Plasmocid Encephalopathy in the Rhesus Monkey: A Study of Selective Vulnerability

Abstract
The effects of plasmocid (8-diethylaminopropylamino-6-methoxyquinoline) on the central nervous system of rhesus monkeys were studied by electron and correlative light microscopy. Light microscopic studies showed neuronal vacuolar lesions distributed selectively in the diencephalon and brain stem. In the affected nuclei, principally III, IV, VI and VIII, the brunt of the damage was consistently borne by large multipolar neurons. The cerebral and cerebellar cortices were normal. Electron microscopy showed the earliest effects to be an abnormality of neuronal mitochondria, which were enormously increased in number with incompletely formed transverse inner cristae.
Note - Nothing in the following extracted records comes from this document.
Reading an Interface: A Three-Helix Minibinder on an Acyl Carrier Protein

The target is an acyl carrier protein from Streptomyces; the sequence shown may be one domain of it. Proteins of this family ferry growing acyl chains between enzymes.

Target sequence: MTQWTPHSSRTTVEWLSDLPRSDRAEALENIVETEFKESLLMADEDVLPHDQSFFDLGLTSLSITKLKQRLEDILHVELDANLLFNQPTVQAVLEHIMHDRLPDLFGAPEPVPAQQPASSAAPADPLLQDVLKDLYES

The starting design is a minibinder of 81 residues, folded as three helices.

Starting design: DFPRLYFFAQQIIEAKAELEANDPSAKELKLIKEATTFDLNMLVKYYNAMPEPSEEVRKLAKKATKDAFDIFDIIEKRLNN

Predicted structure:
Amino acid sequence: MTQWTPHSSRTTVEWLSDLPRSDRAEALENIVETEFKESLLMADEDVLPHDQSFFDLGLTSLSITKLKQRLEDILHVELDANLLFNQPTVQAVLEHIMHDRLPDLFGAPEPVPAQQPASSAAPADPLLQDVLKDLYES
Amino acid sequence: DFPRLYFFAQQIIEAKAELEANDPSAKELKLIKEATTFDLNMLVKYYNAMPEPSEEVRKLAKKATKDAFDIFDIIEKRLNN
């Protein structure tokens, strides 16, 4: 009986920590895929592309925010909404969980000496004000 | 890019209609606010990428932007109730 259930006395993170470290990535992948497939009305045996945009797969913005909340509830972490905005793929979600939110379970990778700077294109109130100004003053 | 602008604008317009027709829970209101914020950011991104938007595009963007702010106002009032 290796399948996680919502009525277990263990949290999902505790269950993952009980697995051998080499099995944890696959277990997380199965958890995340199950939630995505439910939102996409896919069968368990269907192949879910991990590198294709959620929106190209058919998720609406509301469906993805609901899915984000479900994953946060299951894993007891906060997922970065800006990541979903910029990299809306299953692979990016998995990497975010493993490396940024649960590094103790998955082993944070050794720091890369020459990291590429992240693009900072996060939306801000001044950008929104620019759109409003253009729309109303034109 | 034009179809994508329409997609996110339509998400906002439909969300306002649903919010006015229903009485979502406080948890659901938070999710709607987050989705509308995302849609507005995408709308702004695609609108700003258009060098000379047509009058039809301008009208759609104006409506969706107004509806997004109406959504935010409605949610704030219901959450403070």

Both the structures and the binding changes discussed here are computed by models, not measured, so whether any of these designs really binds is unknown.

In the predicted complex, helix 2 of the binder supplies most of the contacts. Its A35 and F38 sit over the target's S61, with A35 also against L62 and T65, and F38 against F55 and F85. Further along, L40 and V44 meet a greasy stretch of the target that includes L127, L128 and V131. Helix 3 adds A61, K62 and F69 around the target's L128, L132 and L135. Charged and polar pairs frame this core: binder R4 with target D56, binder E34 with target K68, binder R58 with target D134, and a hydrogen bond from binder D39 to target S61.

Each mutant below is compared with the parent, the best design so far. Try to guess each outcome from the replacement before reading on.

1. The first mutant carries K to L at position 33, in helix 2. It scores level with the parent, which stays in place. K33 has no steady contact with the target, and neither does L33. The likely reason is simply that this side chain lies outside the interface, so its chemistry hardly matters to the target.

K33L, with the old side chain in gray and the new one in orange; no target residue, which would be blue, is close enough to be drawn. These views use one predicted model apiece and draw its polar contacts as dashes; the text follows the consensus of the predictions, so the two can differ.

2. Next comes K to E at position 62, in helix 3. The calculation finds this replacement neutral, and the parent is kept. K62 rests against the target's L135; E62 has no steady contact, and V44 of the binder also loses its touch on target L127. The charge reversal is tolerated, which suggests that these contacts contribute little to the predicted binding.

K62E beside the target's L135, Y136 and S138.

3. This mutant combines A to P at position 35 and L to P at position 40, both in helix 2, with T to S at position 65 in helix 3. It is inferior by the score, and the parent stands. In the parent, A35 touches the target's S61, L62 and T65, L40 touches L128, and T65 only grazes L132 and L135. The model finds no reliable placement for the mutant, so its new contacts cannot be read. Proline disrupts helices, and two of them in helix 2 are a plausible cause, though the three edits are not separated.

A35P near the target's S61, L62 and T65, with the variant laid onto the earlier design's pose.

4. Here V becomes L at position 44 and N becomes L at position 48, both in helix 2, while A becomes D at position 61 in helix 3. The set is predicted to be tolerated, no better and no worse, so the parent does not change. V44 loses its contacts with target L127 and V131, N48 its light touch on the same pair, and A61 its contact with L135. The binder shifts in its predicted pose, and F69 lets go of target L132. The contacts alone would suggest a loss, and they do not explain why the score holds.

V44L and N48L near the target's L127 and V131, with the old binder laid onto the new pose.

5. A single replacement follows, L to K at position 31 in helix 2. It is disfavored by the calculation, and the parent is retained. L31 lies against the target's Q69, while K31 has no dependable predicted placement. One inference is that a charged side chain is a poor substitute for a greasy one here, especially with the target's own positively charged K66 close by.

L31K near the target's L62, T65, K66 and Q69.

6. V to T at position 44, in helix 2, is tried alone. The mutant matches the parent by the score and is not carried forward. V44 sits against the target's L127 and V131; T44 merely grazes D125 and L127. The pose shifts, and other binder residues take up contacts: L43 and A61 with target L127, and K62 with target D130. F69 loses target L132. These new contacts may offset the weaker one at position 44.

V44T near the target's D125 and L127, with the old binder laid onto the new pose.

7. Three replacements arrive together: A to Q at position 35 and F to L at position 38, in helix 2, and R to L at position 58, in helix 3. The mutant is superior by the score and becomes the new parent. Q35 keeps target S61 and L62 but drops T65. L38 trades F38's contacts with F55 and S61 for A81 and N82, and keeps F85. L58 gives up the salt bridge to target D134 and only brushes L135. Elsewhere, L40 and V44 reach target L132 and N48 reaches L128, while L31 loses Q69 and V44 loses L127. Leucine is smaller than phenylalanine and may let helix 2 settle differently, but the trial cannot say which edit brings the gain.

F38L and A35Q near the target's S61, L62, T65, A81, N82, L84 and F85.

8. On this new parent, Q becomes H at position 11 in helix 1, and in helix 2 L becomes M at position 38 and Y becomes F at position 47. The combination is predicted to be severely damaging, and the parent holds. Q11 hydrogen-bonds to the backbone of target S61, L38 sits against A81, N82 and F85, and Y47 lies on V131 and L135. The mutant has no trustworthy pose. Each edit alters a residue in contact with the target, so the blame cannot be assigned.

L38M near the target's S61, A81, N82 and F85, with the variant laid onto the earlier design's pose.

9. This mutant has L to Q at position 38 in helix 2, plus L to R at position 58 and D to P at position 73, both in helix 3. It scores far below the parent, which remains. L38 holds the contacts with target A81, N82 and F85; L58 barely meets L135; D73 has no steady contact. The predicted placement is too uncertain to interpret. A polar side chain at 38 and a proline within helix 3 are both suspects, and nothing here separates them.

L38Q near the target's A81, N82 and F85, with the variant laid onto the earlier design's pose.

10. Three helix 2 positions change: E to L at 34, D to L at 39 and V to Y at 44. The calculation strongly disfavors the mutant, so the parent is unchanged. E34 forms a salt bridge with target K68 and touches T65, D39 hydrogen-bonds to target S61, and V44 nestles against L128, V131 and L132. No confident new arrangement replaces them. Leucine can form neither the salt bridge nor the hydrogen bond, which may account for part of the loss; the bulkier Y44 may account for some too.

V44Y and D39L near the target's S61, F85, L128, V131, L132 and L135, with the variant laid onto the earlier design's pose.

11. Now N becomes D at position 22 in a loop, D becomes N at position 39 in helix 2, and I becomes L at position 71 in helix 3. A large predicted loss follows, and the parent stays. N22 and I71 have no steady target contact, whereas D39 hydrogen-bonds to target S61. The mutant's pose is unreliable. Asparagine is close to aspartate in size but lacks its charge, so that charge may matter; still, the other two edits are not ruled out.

Later stages of degeneration showed dissolution of mitochondrial contents so that only their outer membranes remained. Neuroglia were morphologically normal, as were synapses in contact with the altered neurons. Neurons in the most advanced stage of degeneration exhibited complete destruction of cytoplasmic contents and disruption of the cell membrane with crenated nuclei remaining. The ultrastructural data confirm the highly selective vulnerability of brain stem nuclei to plasmocid and suggests that the primary effect of the drug is on neuronal mitochondria.